宿砚:“所以才有玻璃门,必须要透过玻璃才能看到她们。”
“就像吃饭的时候那六个看不见的客人。”
闲乘月拍了拍宿砚的肩膀:“你很聪明。”
宿砚有些受宠若惊——他还以为闲乘月一直觉得他是蠢蛋。
虽说他并不介意扮演蠢蛋。
闲乘月:“多看看。
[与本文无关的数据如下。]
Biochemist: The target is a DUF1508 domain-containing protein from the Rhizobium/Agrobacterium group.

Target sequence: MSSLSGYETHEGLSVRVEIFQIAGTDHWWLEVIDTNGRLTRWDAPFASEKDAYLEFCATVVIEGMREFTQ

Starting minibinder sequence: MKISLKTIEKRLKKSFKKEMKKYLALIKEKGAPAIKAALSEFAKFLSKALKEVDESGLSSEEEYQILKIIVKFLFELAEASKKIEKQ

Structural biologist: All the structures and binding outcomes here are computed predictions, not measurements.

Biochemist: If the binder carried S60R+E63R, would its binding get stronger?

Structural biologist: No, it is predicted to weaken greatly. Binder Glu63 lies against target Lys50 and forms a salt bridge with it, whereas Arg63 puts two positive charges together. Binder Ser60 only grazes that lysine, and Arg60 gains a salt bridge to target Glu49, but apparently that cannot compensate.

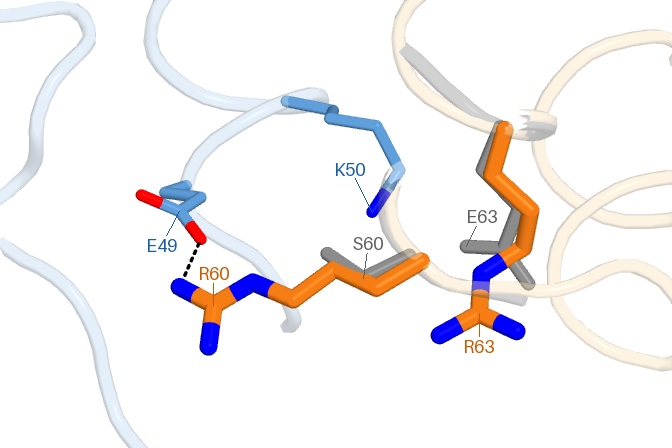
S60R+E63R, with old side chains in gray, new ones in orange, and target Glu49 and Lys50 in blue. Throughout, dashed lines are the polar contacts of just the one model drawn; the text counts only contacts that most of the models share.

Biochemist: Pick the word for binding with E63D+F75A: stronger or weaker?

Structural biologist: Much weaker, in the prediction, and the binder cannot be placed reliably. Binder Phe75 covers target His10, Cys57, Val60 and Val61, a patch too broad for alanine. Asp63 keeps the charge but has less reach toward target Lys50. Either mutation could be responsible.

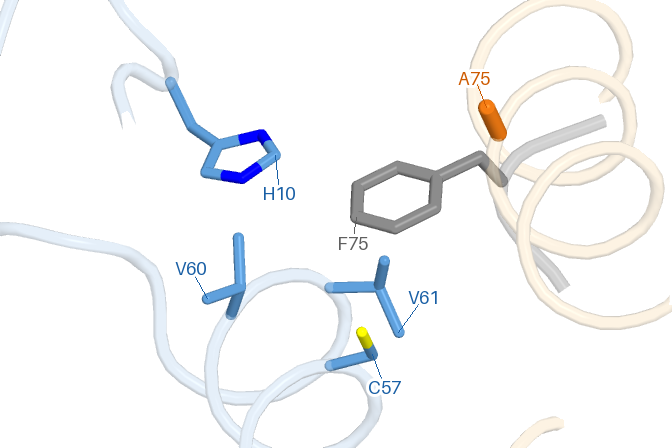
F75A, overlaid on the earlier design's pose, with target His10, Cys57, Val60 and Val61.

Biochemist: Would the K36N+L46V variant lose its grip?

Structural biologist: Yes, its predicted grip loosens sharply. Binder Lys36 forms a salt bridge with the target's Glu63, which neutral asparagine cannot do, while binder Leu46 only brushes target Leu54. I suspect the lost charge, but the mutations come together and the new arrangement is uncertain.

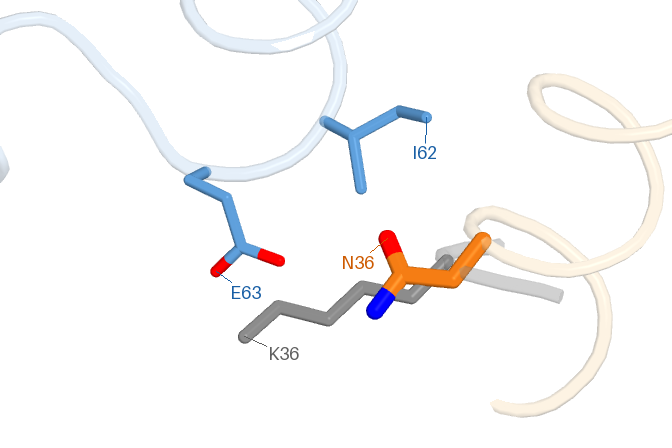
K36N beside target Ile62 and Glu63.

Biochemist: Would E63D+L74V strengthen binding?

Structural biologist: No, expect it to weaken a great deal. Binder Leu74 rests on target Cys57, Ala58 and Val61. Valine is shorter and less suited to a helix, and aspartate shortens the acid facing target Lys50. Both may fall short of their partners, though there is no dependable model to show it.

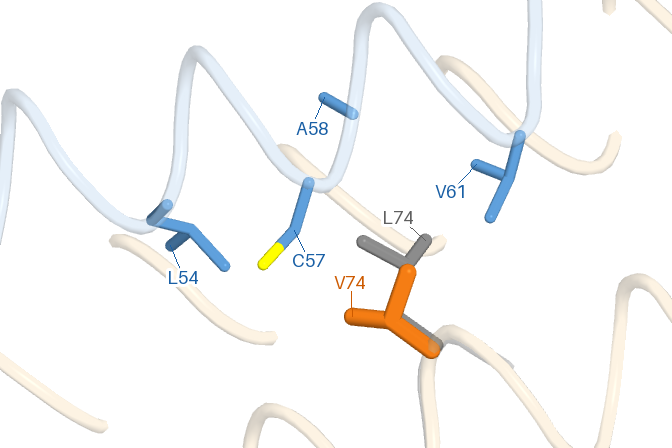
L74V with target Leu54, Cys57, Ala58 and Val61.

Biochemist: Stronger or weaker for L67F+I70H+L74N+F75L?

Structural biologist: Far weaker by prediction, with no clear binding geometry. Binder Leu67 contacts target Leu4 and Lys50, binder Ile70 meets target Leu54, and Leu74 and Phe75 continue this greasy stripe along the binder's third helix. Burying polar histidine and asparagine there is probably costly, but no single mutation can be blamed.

”
然后闲乘月就希望下走。
那一瞬间,宿砚觉得闲乘月就像是教导主任。
说不定闲乘月要是去当老师也能干得挺好?
不行,去当老师的话,学生就没心思学习了,天天想着怎么泡老师。
不止女学生,说不定还有男学生。
看来闲乘月还是当拍卖师更好。
就像管家说的,裁缝已经来了。
所有人都在一楼,任务者们颤颤巍巍地站直了身体,任由裁缝给他们量度身体,胸围腰围和臀围,还要量身长,腿长。
闲乘月他们一下楼,就有人迎上来。
裁缝们和女佣一样,既不说话也没有表情,宛如没有感情的量尺寸工具。
宿砚倒是接受良好的张开双臂,任由裁缝给他量。
闲乘月有些不自在,他穿的西装虽然不是什么顶级牌子,但因为是公司出钱,所以价格也不低,勉强算得上是奢侈品牌,但公司也不会出钱给他弄定制西装,都是直接买成品。
所以他是第一次被人这么细致的量尺寸。
裁缝蹲下去,给闲乘月量腿长。
快要量完的时候,裁缝才忽然问:“平时放哪边?”
闲乘月茫然道:“什么?”
已经量完了的宿砚走到闲乘月旁边,脸上带着别有深意地笑容:“他问你平时穿裤子,那玩意都放哪边?”
闲乘月还是没反应过来:“什么玩意?”
宿砚凑在闲乘月耳边,小声说:“生殖器官。”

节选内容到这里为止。